Usłyszeć Schulza. Uniwersum autora „Sklepów cynamonowych” niczym partytura
„Sklepy cynamonowe”: czytał je każdy, uczył się o nich każdy, rozprawki maturalne z nimi w roli głównej pisał każdy. Czy można jednak zmienić perspektywę i odkryć w prozie Brunona Schulza coś nowego? Czy możemy ją chwycić do ręki, tak jak muzyk nonszalancko bierze nuty, i spojrzeć niczym na partyturę, skrywającą przeplatające się lejtmotywy, rytmiczność i jedyne w swoim rodzaju brzmienie? Czy możemy usłyszeć Schulza?
Mp3
Jest taki instrument, który towarzyszy nam nieustannie. Dostraja się sam do przeżywanych emocji, zdradza stan zdrowia, przekazuje smutek i radość, niepewność i stanowczość, niepokój i ulgę. Nie musimy brać specjalnych lekcji, by opanować grę na nim. Zaczynamy ćwiczyć wraz z pierwszym wydechem, wydobywając z krtani naszą własną muzykę – niepowtarzalny, niczym linie papilarne, głos. I choć tak bardzo ulotny – można go zarejestrować na zawsze. Zatrzasnąć w pliku mp3 i wsłuchiwać się bez końca. Jaki koncert dałby nam Bruno Schulz? Czy usłyszelibyśmy dźwięki czyste czy chrapliwe, wysokie czy niskie, o barwie zimnej czy ciepłej? Czy jego głos płynąłby gładko, przynosząc ukojenie, czy drażnił nagłymi przeskokami i pauzami? Co pomyślelibyśmy o jego właścicielu? Nikt, kto nie znał autora „Sklepów cynamonowych” osobiście, nie odpowie na te pytania.

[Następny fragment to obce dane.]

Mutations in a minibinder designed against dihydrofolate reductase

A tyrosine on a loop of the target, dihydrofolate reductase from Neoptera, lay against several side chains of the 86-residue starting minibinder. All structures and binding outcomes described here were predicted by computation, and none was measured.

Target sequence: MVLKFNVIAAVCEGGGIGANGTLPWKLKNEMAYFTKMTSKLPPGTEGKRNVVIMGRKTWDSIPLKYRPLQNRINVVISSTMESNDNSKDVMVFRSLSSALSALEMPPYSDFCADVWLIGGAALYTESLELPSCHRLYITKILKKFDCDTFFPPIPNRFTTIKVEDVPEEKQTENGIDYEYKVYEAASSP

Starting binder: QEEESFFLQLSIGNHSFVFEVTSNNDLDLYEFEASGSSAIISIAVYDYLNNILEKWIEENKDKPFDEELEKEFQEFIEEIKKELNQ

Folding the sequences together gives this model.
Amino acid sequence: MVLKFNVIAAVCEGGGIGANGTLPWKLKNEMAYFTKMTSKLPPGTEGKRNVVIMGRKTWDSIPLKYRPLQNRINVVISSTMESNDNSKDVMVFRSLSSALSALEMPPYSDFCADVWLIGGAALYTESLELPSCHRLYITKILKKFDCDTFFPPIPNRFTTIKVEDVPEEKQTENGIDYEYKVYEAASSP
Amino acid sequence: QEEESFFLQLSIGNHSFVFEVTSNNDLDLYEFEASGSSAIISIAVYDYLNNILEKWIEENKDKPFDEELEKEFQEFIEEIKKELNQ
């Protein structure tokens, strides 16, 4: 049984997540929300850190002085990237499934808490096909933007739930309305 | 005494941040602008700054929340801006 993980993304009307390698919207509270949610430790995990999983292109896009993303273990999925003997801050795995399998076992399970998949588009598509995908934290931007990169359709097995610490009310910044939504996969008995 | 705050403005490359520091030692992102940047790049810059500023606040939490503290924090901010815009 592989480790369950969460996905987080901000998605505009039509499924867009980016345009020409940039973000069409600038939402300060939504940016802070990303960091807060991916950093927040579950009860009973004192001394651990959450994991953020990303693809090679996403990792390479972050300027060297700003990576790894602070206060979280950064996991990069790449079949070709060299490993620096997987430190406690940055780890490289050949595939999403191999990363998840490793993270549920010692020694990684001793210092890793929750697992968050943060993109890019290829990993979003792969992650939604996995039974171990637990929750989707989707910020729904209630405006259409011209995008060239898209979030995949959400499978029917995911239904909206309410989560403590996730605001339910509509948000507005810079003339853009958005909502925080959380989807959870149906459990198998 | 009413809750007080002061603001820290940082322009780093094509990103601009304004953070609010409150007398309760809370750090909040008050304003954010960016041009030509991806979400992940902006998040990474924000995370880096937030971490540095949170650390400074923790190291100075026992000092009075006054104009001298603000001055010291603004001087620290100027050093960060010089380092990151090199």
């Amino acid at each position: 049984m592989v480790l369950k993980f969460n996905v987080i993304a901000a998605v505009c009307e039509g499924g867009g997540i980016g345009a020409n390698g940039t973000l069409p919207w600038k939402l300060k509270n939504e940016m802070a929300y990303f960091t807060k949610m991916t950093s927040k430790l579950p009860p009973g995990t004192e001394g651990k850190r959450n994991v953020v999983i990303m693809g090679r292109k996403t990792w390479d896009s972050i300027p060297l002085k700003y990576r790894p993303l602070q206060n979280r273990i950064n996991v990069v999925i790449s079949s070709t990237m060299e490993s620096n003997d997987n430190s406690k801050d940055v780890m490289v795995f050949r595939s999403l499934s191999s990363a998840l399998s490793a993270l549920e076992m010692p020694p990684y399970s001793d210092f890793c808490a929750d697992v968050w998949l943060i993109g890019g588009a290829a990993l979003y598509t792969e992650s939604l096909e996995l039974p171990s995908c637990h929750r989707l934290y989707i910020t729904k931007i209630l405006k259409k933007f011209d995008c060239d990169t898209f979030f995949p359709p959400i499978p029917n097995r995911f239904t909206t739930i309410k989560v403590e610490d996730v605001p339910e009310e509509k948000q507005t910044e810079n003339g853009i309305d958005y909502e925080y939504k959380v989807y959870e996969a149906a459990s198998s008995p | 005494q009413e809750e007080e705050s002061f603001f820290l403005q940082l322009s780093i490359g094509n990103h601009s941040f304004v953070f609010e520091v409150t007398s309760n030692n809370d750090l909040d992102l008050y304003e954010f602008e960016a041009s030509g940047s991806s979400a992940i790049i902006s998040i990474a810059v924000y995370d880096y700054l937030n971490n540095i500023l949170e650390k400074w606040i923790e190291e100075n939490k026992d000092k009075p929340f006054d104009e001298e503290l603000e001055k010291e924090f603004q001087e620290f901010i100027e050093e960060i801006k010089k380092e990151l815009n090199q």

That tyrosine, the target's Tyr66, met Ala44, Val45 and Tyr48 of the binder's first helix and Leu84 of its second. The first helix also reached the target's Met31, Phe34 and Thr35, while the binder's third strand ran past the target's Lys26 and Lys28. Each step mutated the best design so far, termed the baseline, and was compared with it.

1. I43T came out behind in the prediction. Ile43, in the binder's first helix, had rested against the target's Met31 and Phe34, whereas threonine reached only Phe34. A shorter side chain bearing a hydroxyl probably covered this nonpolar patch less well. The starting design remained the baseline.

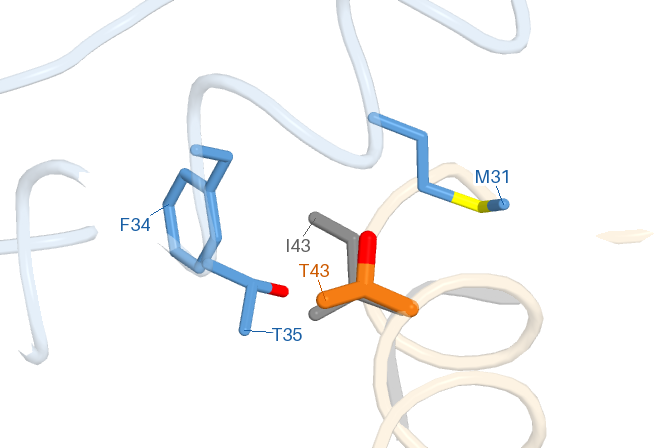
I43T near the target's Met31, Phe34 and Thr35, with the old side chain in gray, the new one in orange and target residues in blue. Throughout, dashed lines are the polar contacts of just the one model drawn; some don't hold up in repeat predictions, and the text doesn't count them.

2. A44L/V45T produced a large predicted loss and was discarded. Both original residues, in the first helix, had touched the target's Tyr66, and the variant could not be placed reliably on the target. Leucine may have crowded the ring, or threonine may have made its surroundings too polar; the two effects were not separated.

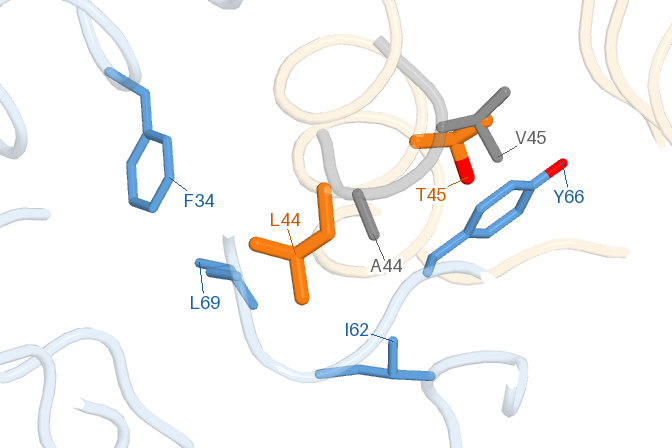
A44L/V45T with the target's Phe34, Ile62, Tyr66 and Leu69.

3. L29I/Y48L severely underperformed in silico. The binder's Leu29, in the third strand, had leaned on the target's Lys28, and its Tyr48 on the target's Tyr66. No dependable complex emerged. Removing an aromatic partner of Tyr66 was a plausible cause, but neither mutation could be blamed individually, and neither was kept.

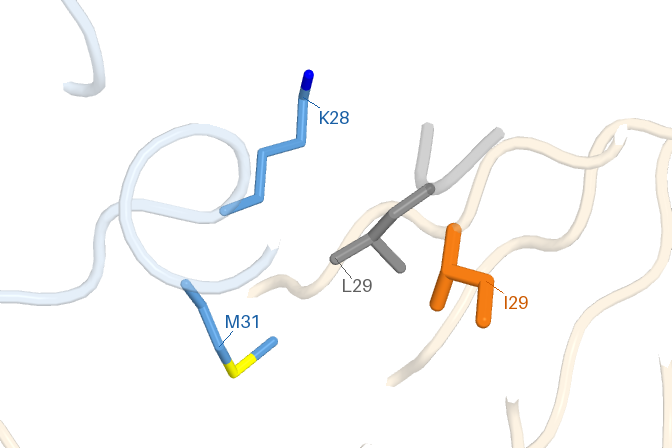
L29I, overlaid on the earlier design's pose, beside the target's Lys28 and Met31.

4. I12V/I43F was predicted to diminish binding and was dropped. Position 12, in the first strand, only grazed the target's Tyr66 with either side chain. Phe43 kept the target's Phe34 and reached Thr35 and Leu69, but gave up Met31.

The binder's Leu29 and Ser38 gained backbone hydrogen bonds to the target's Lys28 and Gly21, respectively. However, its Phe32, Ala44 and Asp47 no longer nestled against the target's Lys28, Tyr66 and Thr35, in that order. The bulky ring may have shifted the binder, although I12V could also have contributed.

Bo choć wiadomo, że bywał on w Polskim Radiu, a nawet najprawdopodobniej odczytywał w eterze jedno ze swoich opowiadań, to do dziś takie nagranie nie zostało odnalezione. Pozostaje wierzyć świadkom, których opowieści są jednak bardzo subiektywne. Chociażby Andrzej Chciuk i Marian Jachimowicz. Oj, nie należeli oni do fanów głosu pisarza. Wytykali mu „żydłaczenie”, czyli mówienie z nieco dziwaczną intonacją oraz niepłynność. Na dokładkę dorzucali wadę wymowy – nieprawidłową realizację głoski „r”. Natomiast były uczeń i przyjaciel Schulza wspominał z nostalgią: „…słyszę, jak mówi głosem subtelnym i przytłumionym, pięknie i sugestywnie, wolno i starannie dobierając słowa”. W tej kwestii pozostaje nam więc tylko rozłożyć ręce i zdać się na własną wyobraźnię.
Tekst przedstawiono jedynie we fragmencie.